── RECORDS SHOWN

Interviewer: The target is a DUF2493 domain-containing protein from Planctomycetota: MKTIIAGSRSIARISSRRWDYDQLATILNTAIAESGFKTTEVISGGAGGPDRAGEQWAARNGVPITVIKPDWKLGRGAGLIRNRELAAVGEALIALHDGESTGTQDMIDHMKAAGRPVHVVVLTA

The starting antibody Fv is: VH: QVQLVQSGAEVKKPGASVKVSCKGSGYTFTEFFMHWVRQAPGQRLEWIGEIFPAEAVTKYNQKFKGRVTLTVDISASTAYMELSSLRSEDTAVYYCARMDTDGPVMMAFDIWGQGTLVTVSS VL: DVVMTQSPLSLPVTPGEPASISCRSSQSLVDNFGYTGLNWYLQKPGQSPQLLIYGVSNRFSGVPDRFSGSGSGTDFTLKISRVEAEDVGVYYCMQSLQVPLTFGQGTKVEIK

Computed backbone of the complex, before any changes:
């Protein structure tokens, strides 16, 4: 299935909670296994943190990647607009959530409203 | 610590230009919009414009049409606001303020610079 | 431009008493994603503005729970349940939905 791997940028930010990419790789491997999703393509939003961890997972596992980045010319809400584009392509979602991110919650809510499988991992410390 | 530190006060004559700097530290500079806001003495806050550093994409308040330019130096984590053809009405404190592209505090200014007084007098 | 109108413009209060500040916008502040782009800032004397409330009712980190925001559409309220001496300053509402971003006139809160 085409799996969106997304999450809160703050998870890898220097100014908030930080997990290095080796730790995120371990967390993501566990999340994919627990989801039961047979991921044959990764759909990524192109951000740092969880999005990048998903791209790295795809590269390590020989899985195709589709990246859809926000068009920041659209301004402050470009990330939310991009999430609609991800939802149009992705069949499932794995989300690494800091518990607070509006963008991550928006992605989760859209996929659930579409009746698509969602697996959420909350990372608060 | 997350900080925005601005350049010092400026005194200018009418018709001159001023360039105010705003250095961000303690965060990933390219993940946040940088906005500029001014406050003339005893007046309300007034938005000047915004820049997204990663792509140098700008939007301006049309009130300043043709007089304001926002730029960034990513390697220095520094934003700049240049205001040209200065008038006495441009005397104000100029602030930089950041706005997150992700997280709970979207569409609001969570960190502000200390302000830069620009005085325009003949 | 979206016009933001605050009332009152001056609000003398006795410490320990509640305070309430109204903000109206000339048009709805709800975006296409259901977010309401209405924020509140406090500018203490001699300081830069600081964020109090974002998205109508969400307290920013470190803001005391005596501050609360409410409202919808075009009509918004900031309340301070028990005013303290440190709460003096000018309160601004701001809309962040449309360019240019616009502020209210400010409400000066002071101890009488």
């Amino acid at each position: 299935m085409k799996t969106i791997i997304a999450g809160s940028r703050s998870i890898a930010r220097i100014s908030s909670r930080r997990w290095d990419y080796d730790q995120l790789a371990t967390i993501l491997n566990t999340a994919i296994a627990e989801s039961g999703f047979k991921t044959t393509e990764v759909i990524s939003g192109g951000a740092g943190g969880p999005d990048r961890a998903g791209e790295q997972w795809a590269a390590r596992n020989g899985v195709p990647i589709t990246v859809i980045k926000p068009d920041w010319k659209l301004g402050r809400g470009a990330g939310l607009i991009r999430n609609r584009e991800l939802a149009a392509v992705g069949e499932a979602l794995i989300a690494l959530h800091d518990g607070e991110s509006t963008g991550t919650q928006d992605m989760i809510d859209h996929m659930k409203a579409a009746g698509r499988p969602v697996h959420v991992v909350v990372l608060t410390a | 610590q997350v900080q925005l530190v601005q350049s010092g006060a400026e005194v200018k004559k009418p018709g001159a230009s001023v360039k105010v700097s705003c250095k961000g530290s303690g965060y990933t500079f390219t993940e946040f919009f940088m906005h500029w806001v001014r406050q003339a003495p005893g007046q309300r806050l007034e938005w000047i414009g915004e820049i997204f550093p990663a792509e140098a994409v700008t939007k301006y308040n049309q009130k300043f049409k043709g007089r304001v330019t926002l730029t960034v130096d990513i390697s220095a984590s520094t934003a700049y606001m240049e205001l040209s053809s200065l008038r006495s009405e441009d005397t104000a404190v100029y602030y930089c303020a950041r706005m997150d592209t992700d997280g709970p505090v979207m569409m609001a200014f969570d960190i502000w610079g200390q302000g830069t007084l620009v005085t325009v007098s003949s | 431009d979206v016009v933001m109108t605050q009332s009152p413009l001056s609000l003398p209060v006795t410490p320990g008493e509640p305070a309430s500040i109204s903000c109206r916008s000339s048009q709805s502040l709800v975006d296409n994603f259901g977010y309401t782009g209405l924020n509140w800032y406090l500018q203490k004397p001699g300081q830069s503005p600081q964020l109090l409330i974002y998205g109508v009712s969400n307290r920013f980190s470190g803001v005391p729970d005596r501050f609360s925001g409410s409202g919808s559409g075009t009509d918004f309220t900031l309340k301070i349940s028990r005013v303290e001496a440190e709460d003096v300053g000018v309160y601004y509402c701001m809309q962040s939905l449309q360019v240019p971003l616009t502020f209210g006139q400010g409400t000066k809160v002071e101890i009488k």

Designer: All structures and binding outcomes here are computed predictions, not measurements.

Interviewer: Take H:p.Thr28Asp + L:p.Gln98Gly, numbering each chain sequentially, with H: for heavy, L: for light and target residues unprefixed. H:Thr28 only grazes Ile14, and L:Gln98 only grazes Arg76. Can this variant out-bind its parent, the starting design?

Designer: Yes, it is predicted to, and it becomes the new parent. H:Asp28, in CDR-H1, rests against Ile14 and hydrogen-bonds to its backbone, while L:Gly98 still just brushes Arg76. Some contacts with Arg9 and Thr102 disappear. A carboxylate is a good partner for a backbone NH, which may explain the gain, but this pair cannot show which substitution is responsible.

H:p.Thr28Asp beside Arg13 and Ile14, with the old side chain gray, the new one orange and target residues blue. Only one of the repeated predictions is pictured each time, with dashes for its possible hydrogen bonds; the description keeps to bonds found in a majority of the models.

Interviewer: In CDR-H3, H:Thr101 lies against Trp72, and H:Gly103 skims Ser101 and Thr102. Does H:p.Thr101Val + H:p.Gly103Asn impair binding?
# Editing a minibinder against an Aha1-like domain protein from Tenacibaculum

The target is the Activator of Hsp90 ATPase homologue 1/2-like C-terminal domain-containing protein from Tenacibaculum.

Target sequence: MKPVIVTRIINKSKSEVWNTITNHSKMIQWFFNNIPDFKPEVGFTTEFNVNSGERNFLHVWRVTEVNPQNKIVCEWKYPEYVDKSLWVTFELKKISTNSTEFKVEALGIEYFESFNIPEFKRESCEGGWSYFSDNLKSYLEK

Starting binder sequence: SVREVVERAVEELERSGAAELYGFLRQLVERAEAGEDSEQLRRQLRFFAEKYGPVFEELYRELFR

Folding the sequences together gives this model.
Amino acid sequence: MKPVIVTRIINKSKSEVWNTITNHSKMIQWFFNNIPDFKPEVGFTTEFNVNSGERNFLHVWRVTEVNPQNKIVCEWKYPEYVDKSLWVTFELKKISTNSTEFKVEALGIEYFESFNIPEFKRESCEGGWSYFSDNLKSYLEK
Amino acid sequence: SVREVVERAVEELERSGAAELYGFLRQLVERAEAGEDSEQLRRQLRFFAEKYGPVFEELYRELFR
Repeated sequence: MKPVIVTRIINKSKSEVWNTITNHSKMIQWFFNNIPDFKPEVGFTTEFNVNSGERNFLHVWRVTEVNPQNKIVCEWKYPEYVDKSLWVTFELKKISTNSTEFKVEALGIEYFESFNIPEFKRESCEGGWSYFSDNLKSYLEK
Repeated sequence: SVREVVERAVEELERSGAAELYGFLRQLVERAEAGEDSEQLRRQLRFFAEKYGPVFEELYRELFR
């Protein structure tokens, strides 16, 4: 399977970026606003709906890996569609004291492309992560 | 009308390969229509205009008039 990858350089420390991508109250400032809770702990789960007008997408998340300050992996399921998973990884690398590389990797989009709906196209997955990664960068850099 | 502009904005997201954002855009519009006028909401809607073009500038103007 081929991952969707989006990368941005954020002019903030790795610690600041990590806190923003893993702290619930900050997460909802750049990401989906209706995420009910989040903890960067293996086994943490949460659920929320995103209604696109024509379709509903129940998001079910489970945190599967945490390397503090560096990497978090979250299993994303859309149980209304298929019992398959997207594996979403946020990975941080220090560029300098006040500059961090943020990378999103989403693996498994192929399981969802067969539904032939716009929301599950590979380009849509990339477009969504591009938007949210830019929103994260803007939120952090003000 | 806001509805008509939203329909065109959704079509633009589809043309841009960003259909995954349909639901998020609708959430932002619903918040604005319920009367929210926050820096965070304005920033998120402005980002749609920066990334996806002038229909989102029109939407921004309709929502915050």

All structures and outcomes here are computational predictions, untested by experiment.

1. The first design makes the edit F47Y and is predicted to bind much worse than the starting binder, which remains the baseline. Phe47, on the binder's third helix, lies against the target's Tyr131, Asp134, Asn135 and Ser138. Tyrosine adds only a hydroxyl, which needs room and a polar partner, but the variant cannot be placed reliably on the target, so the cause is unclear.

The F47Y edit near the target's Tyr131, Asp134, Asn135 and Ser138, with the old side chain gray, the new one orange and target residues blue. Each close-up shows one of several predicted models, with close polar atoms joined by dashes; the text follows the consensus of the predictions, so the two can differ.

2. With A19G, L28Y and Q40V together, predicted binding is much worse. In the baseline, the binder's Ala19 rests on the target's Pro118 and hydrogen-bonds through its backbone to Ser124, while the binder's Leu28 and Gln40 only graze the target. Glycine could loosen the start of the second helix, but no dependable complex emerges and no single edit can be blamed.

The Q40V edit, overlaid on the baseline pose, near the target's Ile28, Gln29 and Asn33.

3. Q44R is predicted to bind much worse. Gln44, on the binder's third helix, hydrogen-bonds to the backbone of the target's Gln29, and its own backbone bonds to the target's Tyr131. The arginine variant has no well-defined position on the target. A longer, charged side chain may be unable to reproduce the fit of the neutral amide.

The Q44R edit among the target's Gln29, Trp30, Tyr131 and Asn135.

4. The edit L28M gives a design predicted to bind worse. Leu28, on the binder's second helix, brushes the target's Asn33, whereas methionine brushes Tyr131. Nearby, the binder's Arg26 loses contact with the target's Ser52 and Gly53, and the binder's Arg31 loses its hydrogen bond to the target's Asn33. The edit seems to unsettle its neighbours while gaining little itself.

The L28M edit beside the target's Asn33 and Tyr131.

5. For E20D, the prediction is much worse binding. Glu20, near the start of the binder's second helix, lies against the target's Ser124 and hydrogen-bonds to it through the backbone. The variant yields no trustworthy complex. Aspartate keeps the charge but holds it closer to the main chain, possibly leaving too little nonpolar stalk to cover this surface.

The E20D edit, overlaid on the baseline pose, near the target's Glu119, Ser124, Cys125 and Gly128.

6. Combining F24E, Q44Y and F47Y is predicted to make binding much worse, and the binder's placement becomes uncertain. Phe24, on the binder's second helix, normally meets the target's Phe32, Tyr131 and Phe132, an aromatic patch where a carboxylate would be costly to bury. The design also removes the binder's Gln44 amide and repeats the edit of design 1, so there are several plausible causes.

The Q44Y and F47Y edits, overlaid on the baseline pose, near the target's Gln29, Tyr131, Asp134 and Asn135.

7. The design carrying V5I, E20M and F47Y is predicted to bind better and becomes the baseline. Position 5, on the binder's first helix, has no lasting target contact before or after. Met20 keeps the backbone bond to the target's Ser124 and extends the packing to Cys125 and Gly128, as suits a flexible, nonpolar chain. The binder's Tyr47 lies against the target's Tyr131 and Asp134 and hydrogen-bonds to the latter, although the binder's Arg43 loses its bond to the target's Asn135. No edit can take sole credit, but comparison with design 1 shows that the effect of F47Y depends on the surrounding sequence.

────

Write out the lines of the entries, word for word, from the first through the one containing "Computed backbone of", and stop at that line.

Interviewer: The target is a DUF2493 domain-containing protein from Planctomycetota: MKTIIAGSRSIARISSRRWDYDQLATILNTAIAESGFKTTEVISGGAGGPDRAGEQWAARNGVPITVIKPDWKLGRGAGLIRNRELAAVGEALIALHDGESTGTQDMIDHMKAAGRPVHVVVLTA

The starting antibody Fv is: VH: QVQLVQSGAEVKKPGASVKVSCKGSGYTFTEFFMHWVRQAPGQRLEWIGEIFPAEAVTKYNQKFKGRVTLTVDISASTAYMELSSLRSEDTAVYYCARMDTDGPVMMAFDIWGQGTLVTVSS VL: DVVMTQSPLSLPVTPGEPASISCRSSQSLVDNFGYTGLNWYLQKPGQSPQLLIYGVSNRFSGVPDRFSGSGSGTDFTLKISRVEAEDVGVYYCMQSLQVPLTFGQGTKVEIK

Computed backbone of the complex, before any changes:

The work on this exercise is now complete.